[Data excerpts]
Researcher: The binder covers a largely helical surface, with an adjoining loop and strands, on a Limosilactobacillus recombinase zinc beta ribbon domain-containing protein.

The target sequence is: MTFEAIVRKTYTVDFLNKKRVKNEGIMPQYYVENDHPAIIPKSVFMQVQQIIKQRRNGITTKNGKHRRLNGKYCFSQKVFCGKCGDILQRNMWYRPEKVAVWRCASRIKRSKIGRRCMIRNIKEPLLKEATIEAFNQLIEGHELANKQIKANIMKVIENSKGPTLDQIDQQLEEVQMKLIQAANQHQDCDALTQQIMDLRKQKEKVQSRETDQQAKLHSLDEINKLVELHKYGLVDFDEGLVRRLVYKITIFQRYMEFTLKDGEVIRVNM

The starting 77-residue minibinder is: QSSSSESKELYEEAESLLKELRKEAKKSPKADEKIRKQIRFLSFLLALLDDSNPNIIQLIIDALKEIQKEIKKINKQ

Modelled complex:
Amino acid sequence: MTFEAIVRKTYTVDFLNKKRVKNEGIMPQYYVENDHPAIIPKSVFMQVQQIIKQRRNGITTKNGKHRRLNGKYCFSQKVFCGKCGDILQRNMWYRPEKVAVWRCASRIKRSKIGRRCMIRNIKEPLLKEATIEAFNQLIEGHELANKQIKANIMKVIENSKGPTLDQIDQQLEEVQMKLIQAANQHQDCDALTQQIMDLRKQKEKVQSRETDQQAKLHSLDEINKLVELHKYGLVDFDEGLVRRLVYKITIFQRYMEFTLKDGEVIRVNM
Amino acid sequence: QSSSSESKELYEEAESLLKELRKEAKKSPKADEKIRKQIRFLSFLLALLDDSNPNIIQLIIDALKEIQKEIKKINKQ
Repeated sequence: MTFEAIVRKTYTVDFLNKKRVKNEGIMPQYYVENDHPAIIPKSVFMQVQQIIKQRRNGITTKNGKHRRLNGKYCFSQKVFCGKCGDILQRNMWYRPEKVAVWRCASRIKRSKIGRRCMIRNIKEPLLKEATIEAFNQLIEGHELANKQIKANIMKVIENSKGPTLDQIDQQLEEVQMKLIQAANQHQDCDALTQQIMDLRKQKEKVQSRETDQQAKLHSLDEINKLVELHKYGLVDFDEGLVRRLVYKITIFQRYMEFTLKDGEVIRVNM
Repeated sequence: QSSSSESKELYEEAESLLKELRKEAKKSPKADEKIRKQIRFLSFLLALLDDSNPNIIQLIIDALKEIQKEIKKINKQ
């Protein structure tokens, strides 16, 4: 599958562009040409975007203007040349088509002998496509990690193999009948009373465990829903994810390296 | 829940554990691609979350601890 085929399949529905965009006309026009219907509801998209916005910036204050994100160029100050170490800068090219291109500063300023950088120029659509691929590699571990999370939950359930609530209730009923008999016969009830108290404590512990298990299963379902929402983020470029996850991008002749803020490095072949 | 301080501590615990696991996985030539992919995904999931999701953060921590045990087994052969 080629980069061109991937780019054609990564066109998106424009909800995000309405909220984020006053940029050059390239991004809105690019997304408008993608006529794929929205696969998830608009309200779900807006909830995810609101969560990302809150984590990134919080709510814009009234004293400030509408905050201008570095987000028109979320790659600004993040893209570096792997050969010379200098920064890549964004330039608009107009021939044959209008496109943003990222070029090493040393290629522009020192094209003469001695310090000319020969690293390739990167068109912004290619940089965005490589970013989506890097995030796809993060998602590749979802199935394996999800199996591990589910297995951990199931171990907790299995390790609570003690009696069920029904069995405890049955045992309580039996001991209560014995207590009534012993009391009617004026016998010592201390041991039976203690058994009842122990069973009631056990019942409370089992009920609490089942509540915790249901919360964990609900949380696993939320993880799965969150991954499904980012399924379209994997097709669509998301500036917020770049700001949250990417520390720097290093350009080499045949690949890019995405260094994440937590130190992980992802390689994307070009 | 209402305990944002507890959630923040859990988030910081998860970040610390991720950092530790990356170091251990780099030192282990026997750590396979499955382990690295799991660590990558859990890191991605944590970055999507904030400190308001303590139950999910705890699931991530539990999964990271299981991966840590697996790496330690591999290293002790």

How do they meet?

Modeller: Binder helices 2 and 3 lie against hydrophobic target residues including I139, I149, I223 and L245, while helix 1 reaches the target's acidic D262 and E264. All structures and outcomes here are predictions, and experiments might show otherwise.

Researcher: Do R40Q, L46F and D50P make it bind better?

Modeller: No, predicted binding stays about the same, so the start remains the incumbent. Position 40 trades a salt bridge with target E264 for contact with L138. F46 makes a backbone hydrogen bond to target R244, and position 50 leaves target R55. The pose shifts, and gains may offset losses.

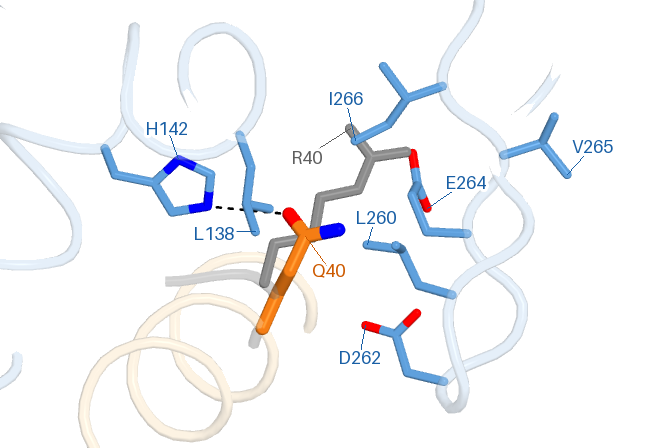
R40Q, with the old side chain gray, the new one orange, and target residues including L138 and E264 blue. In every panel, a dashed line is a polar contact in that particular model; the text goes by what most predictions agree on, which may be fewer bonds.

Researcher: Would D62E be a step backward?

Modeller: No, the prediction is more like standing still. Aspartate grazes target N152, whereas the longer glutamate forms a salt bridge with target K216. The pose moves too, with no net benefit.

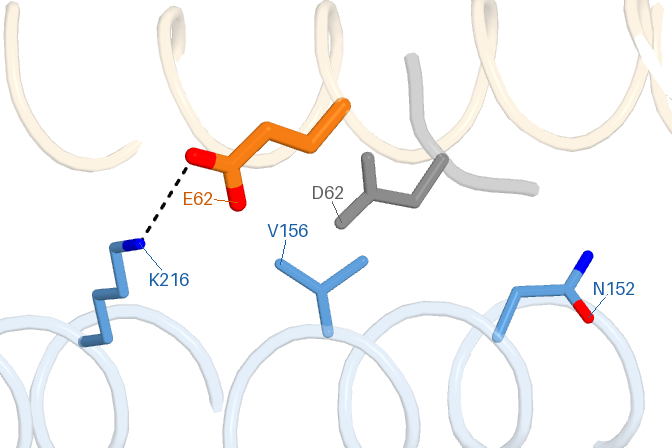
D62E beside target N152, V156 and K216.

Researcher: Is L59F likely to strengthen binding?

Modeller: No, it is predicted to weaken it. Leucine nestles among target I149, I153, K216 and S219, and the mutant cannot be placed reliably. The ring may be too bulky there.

* **YOUR ASSIGNMENT**
Once you find the line containing "The target sequence", stop: reproduce exactly that line and every line of the data before it, and nothing else.

* **SOLUTION TO THIS PROBLEM**
Researcher: The binder covers a largely helical surface, with an adjoining loop and strands, on a Limosilactobacillus recombinase zinc beta ribbon domain-containing protein.

The target sequence is: MTFEAIVRKTYTVDFLNKKRVKNEGIMPQYYVENDHPAIIPKSVFMQVQQIIKQRRNGITTKNGKHRRLNGKYCFSQKVFCGKCGDILQRNMWYRPEKVAVWRCASRIKRSKIGRRCMIRNIKEPLLKEATIEAFNQLIEGHELANKQIKANIMKVIENSKGPTLDQIDQQLEEVQMKLIQAANQHQDCDALTQQIMDLRKQKEKVQSRETDQQAKLHSLDEINKLVELHKYGLVDFDEGLVRRLVYKITIFQRYMEFTLKDGEVIRVNM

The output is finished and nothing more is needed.